The evolution of emission control standards on particulate matter and NO_x has led to a significant increase of complexity of the diesel exhaust line which includes catalytic converter, particulate filter and selective catalytic reduction systems. The exhaust line is no longer a component that customers can change easily; its durability has to be studied for longer lifespan and if possible to be predicted. From a corrosion point of view, emission control systems have led to more and more severe conditions for stainless steel material used in the exhaust line. In particular, mufflers are exposed to higher temperature during the regeneration of the particle filter and also to acidification of gas condensates due to high sulphur content that can be found in diesel.

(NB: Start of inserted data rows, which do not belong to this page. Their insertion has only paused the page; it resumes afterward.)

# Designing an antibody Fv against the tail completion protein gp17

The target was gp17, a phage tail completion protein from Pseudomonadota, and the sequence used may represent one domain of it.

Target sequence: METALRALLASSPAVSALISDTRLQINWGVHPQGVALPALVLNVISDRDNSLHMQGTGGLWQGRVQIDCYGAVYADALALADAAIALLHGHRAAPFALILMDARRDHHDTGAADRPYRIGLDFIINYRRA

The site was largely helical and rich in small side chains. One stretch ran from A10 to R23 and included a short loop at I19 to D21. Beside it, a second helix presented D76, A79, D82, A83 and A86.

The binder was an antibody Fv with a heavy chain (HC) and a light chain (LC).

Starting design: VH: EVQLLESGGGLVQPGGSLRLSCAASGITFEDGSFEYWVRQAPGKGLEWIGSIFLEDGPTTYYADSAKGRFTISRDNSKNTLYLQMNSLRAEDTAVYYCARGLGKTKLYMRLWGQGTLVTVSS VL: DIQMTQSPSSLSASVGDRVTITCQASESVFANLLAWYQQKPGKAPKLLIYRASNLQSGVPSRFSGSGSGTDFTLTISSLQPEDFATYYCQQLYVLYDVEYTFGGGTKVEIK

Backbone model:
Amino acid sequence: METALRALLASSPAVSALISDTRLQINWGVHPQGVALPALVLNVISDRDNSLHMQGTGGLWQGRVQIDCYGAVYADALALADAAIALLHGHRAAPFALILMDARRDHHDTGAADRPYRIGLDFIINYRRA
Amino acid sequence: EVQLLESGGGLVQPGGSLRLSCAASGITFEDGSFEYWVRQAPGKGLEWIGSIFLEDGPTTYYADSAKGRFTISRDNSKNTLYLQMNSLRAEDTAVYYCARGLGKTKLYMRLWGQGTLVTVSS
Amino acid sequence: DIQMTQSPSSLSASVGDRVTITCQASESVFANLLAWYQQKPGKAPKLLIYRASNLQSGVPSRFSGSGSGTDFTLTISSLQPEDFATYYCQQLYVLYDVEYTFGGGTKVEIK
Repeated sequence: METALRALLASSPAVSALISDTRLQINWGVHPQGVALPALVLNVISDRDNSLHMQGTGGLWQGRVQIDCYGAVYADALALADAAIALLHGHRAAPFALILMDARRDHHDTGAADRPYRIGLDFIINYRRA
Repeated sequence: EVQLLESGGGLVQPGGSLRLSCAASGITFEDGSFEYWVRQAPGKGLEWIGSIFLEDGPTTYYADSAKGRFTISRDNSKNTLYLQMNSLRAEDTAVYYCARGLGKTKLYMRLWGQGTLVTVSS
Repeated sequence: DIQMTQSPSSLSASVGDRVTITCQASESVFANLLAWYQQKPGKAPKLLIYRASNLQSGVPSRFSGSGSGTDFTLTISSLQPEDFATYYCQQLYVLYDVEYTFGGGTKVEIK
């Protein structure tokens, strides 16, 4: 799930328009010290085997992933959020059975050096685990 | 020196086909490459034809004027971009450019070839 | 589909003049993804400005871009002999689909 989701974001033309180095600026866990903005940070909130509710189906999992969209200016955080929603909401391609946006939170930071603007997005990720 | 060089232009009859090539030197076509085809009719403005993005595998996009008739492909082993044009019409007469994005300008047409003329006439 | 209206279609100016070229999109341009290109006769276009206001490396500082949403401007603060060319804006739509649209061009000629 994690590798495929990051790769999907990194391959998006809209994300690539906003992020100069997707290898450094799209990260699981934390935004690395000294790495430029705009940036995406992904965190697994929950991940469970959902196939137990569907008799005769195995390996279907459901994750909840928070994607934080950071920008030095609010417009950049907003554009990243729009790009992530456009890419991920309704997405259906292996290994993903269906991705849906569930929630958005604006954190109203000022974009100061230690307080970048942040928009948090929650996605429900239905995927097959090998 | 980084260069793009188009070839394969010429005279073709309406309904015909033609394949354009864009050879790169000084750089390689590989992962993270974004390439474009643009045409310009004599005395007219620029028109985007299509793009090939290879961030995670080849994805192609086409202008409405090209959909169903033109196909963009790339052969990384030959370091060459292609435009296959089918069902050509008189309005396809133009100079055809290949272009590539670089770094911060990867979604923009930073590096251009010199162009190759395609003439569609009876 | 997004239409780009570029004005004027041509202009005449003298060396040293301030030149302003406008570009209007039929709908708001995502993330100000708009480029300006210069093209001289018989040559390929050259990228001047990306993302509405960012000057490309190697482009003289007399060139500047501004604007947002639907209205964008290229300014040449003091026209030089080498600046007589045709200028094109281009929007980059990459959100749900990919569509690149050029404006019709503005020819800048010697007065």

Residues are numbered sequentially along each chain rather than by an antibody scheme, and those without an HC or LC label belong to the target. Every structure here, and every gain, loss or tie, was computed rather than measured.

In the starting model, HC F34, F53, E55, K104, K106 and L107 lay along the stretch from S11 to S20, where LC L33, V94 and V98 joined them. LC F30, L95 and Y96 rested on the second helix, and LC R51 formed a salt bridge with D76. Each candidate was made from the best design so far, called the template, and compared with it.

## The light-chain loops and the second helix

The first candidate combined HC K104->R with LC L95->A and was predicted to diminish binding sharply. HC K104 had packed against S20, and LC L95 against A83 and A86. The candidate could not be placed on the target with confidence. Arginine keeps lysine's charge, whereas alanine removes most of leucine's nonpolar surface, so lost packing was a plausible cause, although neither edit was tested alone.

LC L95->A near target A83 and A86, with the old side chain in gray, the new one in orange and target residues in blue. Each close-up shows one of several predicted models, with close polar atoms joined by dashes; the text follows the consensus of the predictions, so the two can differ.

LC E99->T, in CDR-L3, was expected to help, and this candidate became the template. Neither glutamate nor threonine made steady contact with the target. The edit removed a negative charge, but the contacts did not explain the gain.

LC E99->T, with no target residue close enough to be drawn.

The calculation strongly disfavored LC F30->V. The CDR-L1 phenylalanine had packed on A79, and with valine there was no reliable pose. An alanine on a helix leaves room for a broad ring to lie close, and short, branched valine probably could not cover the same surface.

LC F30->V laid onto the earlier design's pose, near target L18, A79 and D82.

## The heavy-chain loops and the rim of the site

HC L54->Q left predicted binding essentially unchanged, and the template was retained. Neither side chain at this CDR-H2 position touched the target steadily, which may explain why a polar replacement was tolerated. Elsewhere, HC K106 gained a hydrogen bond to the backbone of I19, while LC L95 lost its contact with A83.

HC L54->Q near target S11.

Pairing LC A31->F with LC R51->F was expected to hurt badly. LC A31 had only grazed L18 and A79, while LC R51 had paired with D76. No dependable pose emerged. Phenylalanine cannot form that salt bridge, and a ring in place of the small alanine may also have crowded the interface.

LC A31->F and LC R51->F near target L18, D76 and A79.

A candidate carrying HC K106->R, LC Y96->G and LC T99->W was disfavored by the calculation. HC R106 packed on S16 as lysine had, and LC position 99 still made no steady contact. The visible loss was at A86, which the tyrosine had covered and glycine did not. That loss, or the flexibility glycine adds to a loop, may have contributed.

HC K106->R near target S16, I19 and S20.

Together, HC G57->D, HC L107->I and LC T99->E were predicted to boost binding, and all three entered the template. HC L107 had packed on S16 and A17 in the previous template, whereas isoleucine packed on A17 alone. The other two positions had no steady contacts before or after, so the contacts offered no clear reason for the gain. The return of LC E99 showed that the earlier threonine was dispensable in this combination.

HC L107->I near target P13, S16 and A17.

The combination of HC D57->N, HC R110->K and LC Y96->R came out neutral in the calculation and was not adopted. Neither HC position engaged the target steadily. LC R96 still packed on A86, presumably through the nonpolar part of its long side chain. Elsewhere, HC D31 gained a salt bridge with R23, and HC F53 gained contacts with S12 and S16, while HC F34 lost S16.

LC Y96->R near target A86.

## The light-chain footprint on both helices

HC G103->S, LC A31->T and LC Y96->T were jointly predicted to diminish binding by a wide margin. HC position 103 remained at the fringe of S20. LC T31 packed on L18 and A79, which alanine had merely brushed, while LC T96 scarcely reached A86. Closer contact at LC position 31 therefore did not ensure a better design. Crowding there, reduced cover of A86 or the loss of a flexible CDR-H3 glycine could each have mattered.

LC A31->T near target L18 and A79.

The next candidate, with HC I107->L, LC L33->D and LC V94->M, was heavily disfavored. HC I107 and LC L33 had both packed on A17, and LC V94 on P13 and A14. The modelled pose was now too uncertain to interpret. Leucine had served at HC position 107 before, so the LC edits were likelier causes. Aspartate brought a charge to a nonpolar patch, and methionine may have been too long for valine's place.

To assess material performance in these severe conditions, a test method was developed to simulate the environment of the inner part of a muffler through corrosion cycles composed of oxidation steps in a furnace and dipping steps in a synthetic condensate. This dip/dry test simulates the most severe kind of corrosion encountered in mufflers, the crevice corrosion. In that fully automatic test, different cycles (oxidation/ immersion/ emission) can be applied according to the studied driving environment; urban or highway. Furthermore, the impact of the various parameters (sulphur content and pH, impact of biodiesel condensates) on the aggressiveness of the condensate can also be also studied. After the test, the depth of the pits is measured on each sample and extreme value statistics method is applied to predict corrosion kinetic and perforation probability. In such tests, 17% Cr ferritic steels offer a good behaviour. Among them, stabilized ferritic with molybdenum AISI 444 EN 1.4521 (K44X) and AISI 436Ti EN 1.4513 (K33X) are good technical and economical alternative materials to austenitic AISI 316L EN 1.4404 and AISI 304 EN 1.4301 respectively.